Several smaller holes surround the glowing aperture, the bottoms concealed by their impossible depth. I can’t begin to imagine the purpose served by this strange assembly. It all seems to point toward something highly advanced. I would guess this chamber has been sitting down here for a very long time.
I step back and circle around the enclos
ure. Sticking close to the wall, I notice the counter-like protrusion encircles the room, dotted at regular intervals by the holes of varying sizes. The glow doesn’t appear to come from an overhead light; it just filters down from some source I can’t see. I wonder what the implications of all this are. Obviously the Mayans had some sort of contact with whoever built this, but how extensive was it? Did the visitors have anything to do with this civilization, or were they merely onlookers? The carvings and illustrations seem to indicate the strangers were highly regarded. There is such an extensive chronology leading up to this civilization, and nothing else is nearly as advanced, that it points toward external intervention.

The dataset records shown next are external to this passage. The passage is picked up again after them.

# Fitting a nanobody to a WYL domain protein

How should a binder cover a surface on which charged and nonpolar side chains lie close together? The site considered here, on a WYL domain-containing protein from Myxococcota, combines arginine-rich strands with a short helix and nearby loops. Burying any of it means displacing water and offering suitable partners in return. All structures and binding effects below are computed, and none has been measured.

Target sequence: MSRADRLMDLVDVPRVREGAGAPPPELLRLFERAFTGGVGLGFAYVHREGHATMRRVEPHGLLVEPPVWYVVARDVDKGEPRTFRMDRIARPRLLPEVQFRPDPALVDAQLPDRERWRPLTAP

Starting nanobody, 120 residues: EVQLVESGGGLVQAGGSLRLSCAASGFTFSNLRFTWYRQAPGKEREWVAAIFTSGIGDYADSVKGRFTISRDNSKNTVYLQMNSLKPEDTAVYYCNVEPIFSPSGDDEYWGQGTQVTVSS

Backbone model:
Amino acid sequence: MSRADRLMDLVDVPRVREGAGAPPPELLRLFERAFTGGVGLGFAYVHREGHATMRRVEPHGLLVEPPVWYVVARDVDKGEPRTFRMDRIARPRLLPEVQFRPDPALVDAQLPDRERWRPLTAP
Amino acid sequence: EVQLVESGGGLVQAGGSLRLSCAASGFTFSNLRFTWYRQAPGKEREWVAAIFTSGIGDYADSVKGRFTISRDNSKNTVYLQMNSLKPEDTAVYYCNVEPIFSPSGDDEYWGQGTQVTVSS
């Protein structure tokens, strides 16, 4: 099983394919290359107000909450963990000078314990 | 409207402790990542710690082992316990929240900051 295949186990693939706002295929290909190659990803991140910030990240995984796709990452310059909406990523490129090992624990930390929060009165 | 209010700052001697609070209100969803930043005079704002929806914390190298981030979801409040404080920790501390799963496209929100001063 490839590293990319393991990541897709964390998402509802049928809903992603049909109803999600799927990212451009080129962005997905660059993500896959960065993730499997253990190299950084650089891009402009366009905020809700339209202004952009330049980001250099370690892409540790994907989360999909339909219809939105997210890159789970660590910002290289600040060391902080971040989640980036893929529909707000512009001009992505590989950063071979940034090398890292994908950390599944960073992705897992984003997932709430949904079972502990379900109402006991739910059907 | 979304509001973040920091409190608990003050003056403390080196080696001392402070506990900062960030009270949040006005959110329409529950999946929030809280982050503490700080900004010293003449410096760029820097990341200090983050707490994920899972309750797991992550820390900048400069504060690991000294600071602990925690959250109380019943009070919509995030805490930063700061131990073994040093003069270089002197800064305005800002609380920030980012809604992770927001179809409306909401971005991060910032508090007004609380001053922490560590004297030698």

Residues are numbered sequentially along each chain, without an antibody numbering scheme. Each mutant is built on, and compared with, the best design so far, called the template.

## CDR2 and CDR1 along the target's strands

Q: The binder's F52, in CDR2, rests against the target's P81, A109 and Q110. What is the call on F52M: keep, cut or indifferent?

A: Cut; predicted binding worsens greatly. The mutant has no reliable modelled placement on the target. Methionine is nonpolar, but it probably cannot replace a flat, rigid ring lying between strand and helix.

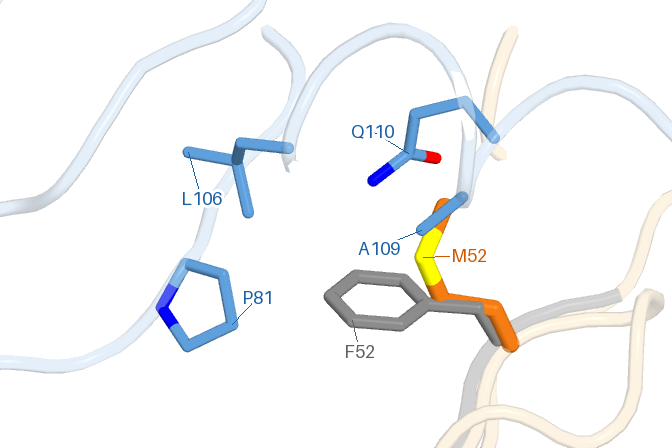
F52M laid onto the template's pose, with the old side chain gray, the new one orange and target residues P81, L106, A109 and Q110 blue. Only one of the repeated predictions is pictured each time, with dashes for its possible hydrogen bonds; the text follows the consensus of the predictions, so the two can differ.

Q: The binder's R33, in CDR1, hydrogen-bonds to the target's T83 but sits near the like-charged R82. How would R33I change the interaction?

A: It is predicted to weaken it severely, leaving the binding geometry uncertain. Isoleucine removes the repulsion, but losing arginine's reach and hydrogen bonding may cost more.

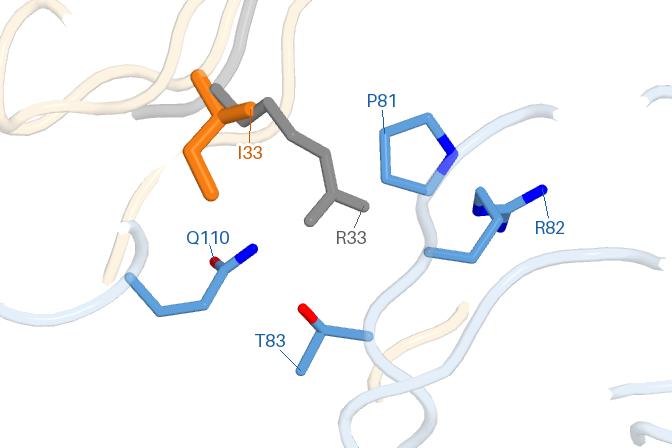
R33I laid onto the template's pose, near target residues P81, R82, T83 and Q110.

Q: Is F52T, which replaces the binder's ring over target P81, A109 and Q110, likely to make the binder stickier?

A low beeping sound catches my attention. Peering around, I trace it back to the stump-like protrusion in the middle of the room.

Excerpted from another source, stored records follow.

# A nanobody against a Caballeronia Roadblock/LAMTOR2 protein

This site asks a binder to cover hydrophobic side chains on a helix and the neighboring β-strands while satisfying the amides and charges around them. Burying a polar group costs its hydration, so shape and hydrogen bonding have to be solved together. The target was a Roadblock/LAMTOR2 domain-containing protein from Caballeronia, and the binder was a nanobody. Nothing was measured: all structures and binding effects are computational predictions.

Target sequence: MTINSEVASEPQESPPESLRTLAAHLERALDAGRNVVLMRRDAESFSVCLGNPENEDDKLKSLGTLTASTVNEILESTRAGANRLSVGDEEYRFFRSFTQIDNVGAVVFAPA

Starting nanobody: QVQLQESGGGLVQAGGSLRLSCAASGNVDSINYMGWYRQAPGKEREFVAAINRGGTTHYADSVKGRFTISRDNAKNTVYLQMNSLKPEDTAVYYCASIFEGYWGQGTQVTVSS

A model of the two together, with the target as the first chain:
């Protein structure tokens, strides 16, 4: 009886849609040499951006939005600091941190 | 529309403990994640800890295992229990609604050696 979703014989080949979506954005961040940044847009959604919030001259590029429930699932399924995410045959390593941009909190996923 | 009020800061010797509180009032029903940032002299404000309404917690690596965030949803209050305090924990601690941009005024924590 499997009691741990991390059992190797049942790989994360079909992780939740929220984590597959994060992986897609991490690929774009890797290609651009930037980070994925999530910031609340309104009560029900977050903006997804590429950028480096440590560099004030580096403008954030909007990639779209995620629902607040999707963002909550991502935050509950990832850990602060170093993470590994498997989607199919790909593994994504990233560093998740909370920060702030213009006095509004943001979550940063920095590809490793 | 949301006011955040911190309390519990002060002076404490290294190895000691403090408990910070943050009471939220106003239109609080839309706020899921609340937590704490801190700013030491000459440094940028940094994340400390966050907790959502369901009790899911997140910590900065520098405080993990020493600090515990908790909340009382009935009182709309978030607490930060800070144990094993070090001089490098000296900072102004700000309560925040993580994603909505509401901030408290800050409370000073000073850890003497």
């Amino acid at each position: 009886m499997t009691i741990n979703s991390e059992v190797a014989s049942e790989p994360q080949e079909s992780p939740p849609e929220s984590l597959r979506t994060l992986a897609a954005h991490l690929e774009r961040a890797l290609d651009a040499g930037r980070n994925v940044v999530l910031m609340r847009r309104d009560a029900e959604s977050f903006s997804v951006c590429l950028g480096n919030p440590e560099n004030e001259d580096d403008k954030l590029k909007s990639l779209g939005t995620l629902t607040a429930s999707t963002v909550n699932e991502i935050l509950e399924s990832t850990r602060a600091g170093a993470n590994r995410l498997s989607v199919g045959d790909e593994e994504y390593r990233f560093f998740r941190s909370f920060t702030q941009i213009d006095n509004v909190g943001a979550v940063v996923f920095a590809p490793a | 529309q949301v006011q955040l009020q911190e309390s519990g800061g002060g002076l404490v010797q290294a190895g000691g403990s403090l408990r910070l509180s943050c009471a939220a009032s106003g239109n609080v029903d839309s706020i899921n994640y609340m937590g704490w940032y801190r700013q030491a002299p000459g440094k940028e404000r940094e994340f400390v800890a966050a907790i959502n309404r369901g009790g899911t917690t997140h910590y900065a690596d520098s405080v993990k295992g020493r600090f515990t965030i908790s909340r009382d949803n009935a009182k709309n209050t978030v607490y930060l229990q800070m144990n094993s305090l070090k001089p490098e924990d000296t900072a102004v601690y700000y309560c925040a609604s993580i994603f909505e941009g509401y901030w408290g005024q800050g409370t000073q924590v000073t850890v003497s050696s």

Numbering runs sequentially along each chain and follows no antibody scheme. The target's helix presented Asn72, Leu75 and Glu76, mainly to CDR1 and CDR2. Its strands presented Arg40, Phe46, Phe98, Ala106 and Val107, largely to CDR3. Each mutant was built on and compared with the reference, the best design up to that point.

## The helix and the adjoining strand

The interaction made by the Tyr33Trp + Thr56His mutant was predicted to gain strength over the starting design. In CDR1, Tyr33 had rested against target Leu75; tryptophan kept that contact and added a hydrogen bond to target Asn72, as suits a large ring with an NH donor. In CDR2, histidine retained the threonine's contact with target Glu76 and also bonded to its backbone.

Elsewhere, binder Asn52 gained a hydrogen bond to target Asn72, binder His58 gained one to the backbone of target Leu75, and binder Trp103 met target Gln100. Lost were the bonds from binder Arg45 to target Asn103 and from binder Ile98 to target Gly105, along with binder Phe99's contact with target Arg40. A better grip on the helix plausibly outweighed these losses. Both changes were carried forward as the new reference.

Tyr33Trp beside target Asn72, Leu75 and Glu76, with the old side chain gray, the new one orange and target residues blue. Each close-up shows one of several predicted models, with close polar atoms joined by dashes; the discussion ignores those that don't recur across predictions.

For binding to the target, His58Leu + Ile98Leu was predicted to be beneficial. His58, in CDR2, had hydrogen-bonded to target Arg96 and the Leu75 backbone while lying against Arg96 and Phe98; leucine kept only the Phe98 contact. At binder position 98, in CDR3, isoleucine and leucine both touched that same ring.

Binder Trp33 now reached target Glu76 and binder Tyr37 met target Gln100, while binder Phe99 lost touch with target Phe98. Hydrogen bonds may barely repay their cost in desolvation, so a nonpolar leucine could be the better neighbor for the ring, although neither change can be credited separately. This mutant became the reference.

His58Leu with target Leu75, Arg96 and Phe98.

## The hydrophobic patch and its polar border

A disturbing thought flashes through my head... What if I unwittingly activated some sort of signal? What if it is making contact with whoever built this room? And even more unsettling, what if whoever built this room also built the body I currently inhabit? How happy are they going to be with some primitive walking around in their suit? A quick, worried glance around the glowing chamber, and I decide it’s time to leave. Immediately. I lost my torch when the room lit up, but I’ll bet I can make it back outside. I’ll just retrace my steps.
Quite a bit of stumbling around in the dark, and I make it back to the initial chamber. At least I think that’s where I am. It’s pitch black, but my internal guidance system has functioned brilliantly so far. I can sense the volume of the room I’ve entered, and something tells me I have to move up. Crouching into a squat, I vault upward.